Der sechste Passus aber sorgte für Diskussionen. Demnach soll bei künftigen Bebauungsplänen die Gestaltungssatzung für Vorgärten so angepasst werden, „dass eine Versteinerung und Verkieselung der Vorgärten unzulässig wird“. Der Bündnisgrüne Hermann-Josef Brendieck sagte: „Dem Rentner, der seinen Garten nicht mehr gepflegt bekommt, sollte der Schotter nicht verboten werden. Aber bei manchen Menschen hilft eben nur die Keule.“ Doch eine solche Satzungsänderung sei müßig, wenn es niemanden gebe, der „herausfährt und die Leute wegen ihres Vorgartens zur Rede stellt“.

Ferdinand Heinemann (FDP) hält zwar die „Intention des Antrags für nachvollziehbar“. „Bei dem sechsten Punkt aber muss ich noch überzeugt werden, da sehe ich schwarz“, sagte er. Strenge Vorgaben seien nicht in seinem Sinne. Ihm folgte auch Marc Groesdonk (CDU): „Mit einem strammen Verbot würden wir wahrscheinlich das Gegenteil erreichen. Vielmehr sollten wir Anregungen geben, wie man seinen Vorgarten insektenfreundlicher gestalten kann.“ Weiter frage er sich, was eine solche Satzungsänderung bringe, wenn dann im Garten der Kirschlorbeer gepflanzt oder der Rasen ständig gemäht würde. Den Kirschloorbeer hält der NABU für eine „hochgiftige, ökologische Pest“, sogar eine Betonmauer sei für die Natur wertvoller. Ratsak aber entgegnete, Vorgaben zur Gestaltung des Vorgartens würden nicht das Ende der Freiheit bedeuten. Sein Parteikollege Gerd Engler rief alle Fraktionen dazu auf, eine etwaige Entscheidung über Parteigrenzen hinweg zu tragen und sich auch gemeinsam der etwaigen Kritik von Bürgern zu stellen.

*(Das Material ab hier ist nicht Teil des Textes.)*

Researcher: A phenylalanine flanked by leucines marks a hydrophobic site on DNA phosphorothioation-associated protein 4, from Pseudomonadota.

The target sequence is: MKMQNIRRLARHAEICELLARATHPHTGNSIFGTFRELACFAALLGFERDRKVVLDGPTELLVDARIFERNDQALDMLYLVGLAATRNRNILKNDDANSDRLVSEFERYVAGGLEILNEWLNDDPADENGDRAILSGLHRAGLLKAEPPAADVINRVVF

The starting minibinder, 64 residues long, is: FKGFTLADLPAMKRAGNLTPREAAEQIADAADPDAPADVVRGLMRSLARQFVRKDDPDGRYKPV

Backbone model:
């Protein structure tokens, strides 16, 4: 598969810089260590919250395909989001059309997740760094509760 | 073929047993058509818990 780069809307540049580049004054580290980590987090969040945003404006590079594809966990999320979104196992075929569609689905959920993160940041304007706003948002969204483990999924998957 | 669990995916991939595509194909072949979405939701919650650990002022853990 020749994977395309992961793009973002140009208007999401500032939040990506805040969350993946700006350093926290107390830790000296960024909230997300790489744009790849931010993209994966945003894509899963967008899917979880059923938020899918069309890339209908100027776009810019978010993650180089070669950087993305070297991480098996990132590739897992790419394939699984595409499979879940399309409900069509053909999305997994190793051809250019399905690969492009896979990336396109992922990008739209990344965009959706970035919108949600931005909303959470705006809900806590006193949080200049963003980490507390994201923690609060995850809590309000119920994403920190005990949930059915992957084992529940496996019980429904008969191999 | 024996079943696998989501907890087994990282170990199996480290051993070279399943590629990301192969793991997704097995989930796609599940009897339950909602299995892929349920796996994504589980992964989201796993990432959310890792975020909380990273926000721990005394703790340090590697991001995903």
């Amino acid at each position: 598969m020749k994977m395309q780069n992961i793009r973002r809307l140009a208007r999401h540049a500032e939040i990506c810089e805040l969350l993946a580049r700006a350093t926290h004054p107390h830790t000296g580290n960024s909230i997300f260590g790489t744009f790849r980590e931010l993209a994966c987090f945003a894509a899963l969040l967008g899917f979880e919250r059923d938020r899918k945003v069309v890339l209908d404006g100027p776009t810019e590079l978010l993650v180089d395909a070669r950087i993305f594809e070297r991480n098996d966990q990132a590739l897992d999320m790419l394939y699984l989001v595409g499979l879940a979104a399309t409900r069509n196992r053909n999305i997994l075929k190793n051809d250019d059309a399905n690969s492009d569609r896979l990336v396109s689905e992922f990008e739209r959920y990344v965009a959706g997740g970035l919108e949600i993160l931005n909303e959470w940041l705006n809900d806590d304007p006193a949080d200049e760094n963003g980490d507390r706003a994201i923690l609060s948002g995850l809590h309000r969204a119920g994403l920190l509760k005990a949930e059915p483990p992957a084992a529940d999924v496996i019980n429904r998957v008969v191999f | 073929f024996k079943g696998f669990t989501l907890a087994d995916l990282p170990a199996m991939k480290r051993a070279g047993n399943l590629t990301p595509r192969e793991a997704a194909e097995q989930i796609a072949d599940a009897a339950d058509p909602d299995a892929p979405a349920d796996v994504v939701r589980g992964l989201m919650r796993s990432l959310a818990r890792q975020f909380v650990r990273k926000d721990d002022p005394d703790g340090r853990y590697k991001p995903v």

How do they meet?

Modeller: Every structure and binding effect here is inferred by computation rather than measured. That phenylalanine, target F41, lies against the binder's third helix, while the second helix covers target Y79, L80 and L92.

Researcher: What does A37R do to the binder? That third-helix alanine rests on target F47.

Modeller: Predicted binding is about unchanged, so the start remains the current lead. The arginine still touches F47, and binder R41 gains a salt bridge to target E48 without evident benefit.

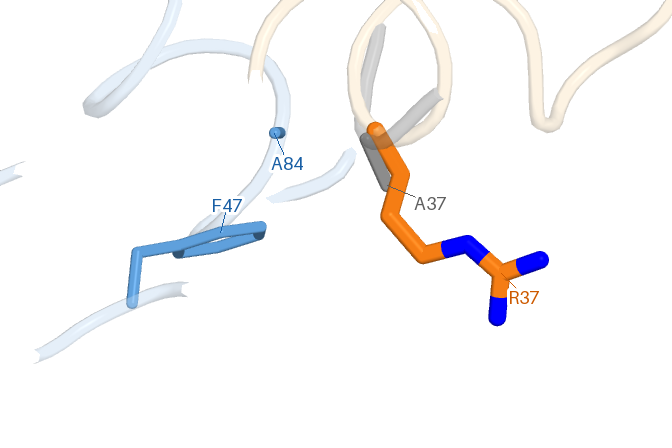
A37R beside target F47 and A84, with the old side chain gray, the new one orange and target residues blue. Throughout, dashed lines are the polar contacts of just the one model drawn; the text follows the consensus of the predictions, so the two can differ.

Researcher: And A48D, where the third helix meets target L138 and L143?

Die sogenannten Schotter- und Steingärten sind praktisch, aber ökologisch wertlos. Einige Städte haben sie bereits per Satzung verboten. Foto: dpa/Carmen Jaspersen

Wolfgang Janssen wies im Namen der Stadt darauf hin, dass es noch einige Monate benötige, ein Konzept zur Insektenfreundlichkeit aufzustellen und einen Kostenrahmen zu nennen. Erst dann könne ein endgültiges Votum gefällt werden. Dennoch würden schon jetzt kurzfristige Maßnahmen ergriffen, um Blühwiesen einzurichten. „Wir erleben hier einen Mentalitätswandel. Für die heutigen Blühwiesen hätten wir vor einigen Jahren noch wütende Anrufe von Bürgern bekommen, wie schandalig das denn aussehen würde“, sagte Janssen.